Malvern Show Gardens often suffer because of the early May timing: too late for spring flowers and too early for summer stuff. In recent years it has been even more difficult as the weather is never predictable here: last year it was very cold and everybody wore thick jackets and scarves. A couple of years ago it was the hottest place in the country and another year I remember standing up to my ankles in rainwater. It is a bit like playing weather roulette, but without the women in glamorous frocks.
In a way all this gentle uncertainty is a good thing because the choice of plants for each show is often a bit predictable: unsurprisingly as they are always at the same time of year. you know that you will see irises and alliums at Chelsea, roses at Hampton Court and echinacea at Tatton Park. This year it is all up or grabs: there may even be a flowering Verbena bonariensis at Chelsea. I did suggest, a few years ago, that the RHS moved Chelsea to September – just so we could see some new plants – but the idea went down like a lead balloon.

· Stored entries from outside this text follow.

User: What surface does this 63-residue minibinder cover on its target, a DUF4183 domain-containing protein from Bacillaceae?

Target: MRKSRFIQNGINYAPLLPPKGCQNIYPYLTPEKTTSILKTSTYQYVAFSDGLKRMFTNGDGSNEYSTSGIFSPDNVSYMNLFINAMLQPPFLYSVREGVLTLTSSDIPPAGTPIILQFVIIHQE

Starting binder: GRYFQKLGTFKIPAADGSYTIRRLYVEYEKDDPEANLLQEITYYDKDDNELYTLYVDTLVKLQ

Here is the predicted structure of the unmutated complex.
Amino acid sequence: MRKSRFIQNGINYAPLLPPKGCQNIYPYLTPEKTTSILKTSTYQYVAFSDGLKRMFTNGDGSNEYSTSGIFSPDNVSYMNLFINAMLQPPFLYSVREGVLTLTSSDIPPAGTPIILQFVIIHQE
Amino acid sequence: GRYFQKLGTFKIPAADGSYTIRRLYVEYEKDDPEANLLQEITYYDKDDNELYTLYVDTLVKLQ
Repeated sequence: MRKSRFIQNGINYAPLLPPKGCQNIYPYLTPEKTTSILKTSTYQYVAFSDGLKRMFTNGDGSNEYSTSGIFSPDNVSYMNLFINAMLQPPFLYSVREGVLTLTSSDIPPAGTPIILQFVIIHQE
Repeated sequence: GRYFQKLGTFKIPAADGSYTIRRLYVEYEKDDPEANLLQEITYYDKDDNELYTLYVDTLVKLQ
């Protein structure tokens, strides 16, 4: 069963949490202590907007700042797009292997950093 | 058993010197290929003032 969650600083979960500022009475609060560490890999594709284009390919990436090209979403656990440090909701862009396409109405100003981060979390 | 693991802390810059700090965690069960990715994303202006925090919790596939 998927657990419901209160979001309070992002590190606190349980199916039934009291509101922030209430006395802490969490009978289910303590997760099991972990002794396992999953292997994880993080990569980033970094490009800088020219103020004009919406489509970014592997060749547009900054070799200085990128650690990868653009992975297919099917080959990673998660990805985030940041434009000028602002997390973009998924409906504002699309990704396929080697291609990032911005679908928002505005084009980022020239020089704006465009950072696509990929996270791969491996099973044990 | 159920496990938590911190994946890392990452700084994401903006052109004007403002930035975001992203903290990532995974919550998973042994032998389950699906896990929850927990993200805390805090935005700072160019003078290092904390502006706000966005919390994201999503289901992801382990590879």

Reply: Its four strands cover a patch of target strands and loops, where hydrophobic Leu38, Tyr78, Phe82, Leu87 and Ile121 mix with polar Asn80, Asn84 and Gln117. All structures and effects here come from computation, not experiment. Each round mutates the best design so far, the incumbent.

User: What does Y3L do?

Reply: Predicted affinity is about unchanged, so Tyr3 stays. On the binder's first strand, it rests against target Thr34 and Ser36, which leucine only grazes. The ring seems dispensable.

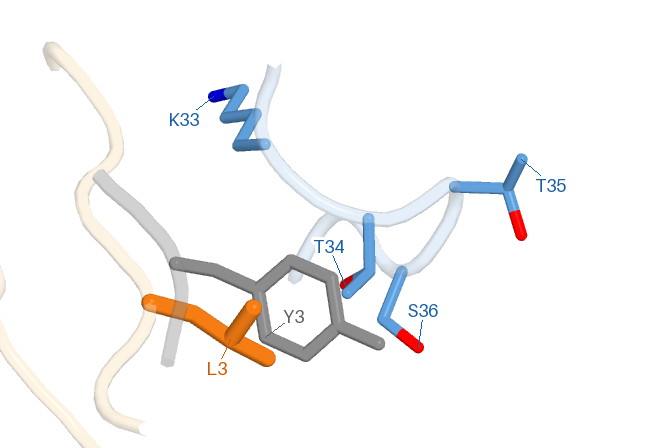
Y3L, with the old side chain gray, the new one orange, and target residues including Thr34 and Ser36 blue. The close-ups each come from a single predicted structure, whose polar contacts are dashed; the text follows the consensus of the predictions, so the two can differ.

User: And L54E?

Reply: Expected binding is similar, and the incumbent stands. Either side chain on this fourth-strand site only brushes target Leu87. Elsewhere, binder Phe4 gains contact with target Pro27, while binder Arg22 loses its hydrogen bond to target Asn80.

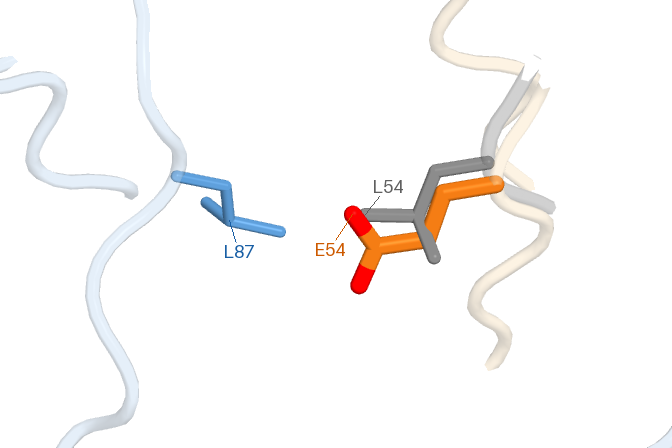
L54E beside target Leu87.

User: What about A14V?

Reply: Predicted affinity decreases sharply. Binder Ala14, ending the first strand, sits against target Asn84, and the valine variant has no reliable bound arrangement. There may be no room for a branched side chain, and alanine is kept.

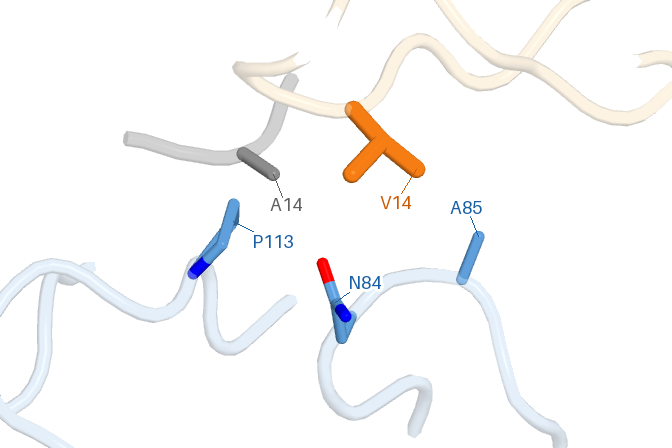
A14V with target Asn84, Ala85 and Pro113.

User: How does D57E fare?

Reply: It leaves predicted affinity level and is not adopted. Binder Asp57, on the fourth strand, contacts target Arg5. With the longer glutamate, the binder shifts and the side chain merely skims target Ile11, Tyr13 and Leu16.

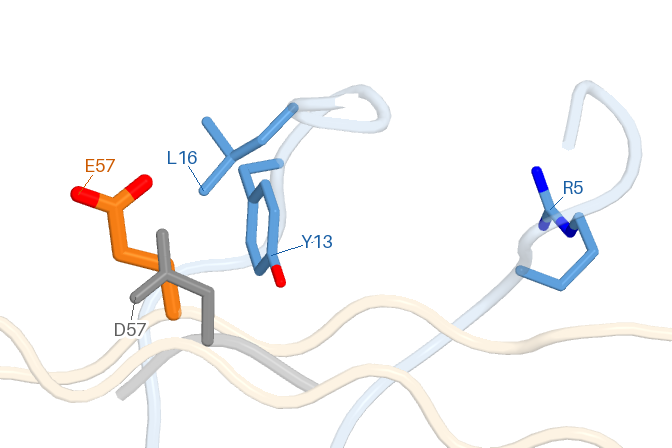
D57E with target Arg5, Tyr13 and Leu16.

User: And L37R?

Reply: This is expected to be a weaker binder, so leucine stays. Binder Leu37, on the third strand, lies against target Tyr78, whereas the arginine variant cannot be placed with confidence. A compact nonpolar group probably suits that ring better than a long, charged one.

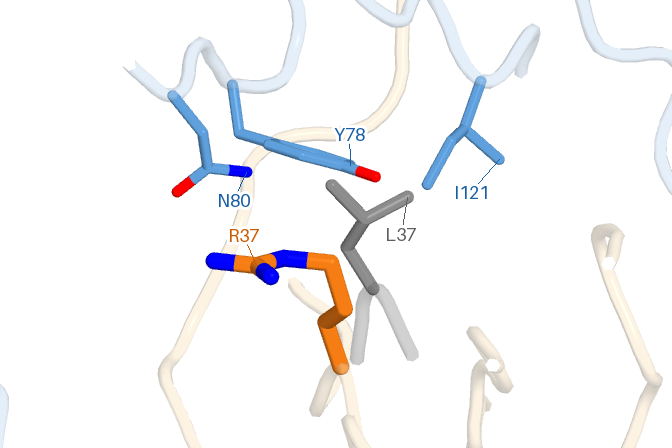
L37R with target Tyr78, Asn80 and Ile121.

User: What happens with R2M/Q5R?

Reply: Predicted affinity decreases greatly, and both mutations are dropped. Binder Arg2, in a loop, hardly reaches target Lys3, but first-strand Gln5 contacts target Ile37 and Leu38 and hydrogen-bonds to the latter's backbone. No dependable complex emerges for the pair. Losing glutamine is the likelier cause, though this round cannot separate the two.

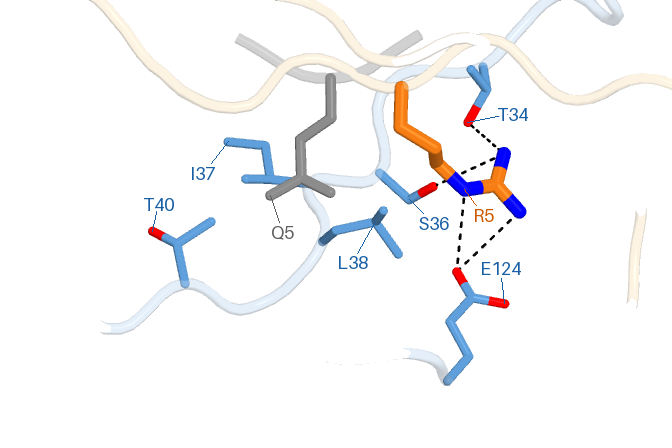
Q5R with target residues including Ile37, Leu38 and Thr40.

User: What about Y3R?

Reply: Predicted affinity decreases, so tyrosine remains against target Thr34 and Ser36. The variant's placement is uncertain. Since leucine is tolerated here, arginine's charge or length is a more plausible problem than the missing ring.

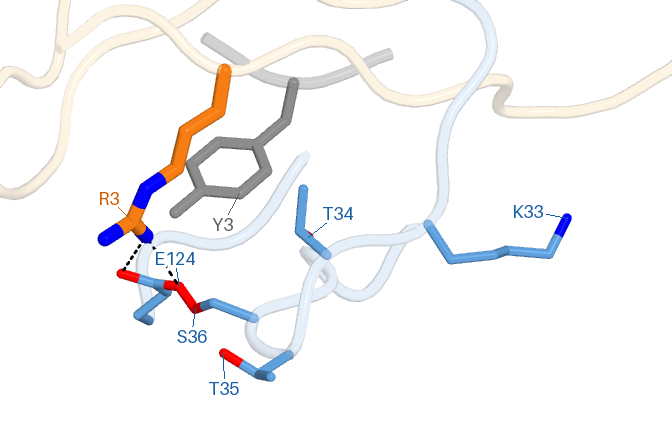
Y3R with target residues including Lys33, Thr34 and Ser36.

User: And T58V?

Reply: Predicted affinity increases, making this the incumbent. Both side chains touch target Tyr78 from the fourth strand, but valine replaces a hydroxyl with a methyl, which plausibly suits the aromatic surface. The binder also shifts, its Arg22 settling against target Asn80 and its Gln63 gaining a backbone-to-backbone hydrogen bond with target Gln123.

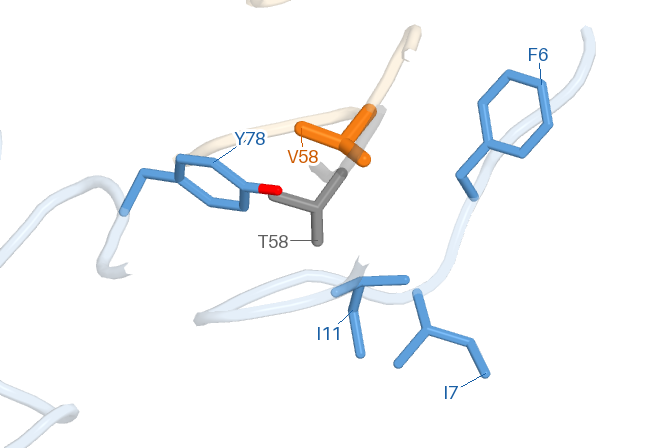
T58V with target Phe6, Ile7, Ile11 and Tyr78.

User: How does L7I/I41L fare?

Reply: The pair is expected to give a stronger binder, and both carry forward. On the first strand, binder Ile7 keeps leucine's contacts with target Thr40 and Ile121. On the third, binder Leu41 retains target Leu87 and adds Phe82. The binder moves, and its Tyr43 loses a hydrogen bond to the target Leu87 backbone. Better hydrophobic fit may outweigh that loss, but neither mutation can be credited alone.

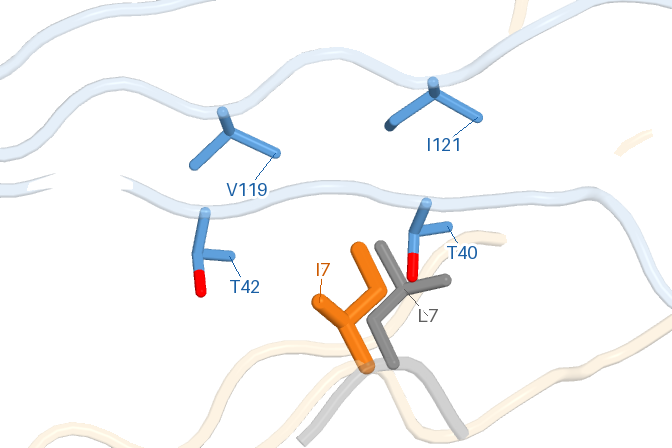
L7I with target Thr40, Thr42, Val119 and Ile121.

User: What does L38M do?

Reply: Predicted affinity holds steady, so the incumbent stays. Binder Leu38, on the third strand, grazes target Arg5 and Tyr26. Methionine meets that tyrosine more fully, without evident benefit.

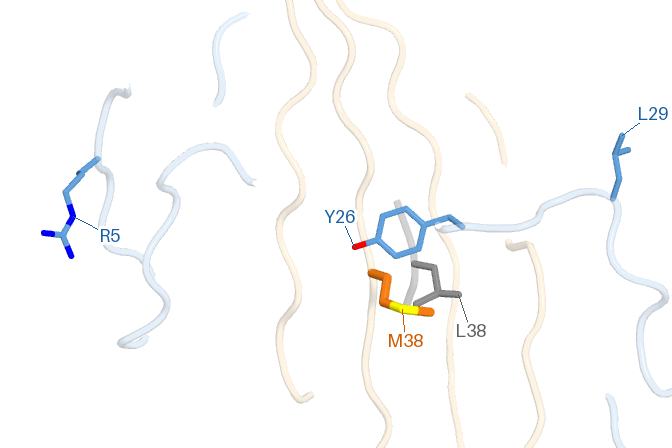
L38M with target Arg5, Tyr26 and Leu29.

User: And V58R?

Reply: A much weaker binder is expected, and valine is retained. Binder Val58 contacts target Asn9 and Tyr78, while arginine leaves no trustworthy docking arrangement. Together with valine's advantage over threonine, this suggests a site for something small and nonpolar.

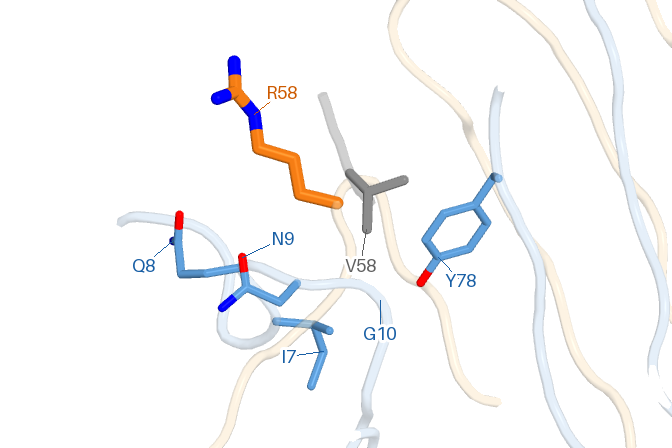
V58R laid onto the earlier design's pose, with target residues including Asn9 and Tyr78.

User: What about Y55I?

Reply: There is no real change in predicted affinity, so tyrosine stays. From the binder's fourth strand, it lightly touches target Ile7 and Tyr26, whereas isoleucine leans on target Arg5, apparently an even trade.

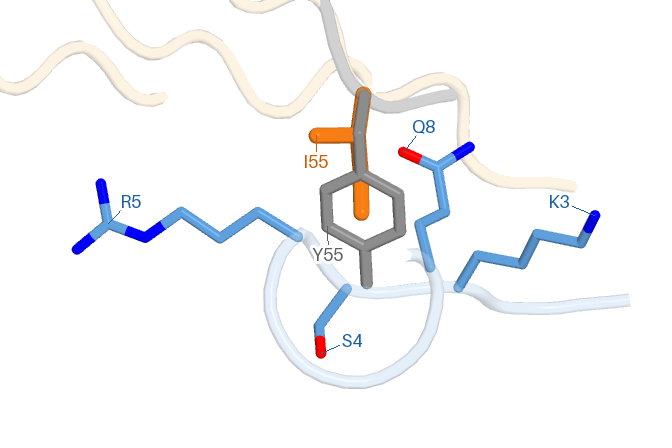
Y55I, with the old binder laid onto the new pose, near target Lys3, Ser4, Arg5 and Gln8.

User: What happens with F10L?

It all kicks off this week. The Malvern show runs from Thursday to Sunday and tickets are available. As an added incentive (of sorts) I am in the theatre there talking to a varied and exciting lineup of guests including Matthew Wilson, Joe Swift, Chris Beardshaw and Mike Dilger (from the One Show) We have authors (Mark Diacono, Lia Leendertz, Anne Wareham and Martyn Cox) and on Friday an interview with Sue Biggs, the Director General of the RHS. If you are a member then come along and find out about the way your society works and in which direction it is heading.
But an even better reason to come, even if you have been before, is that we are almost certain to see plants we do not usually see and the best thing about any flower show has to be: the flowers!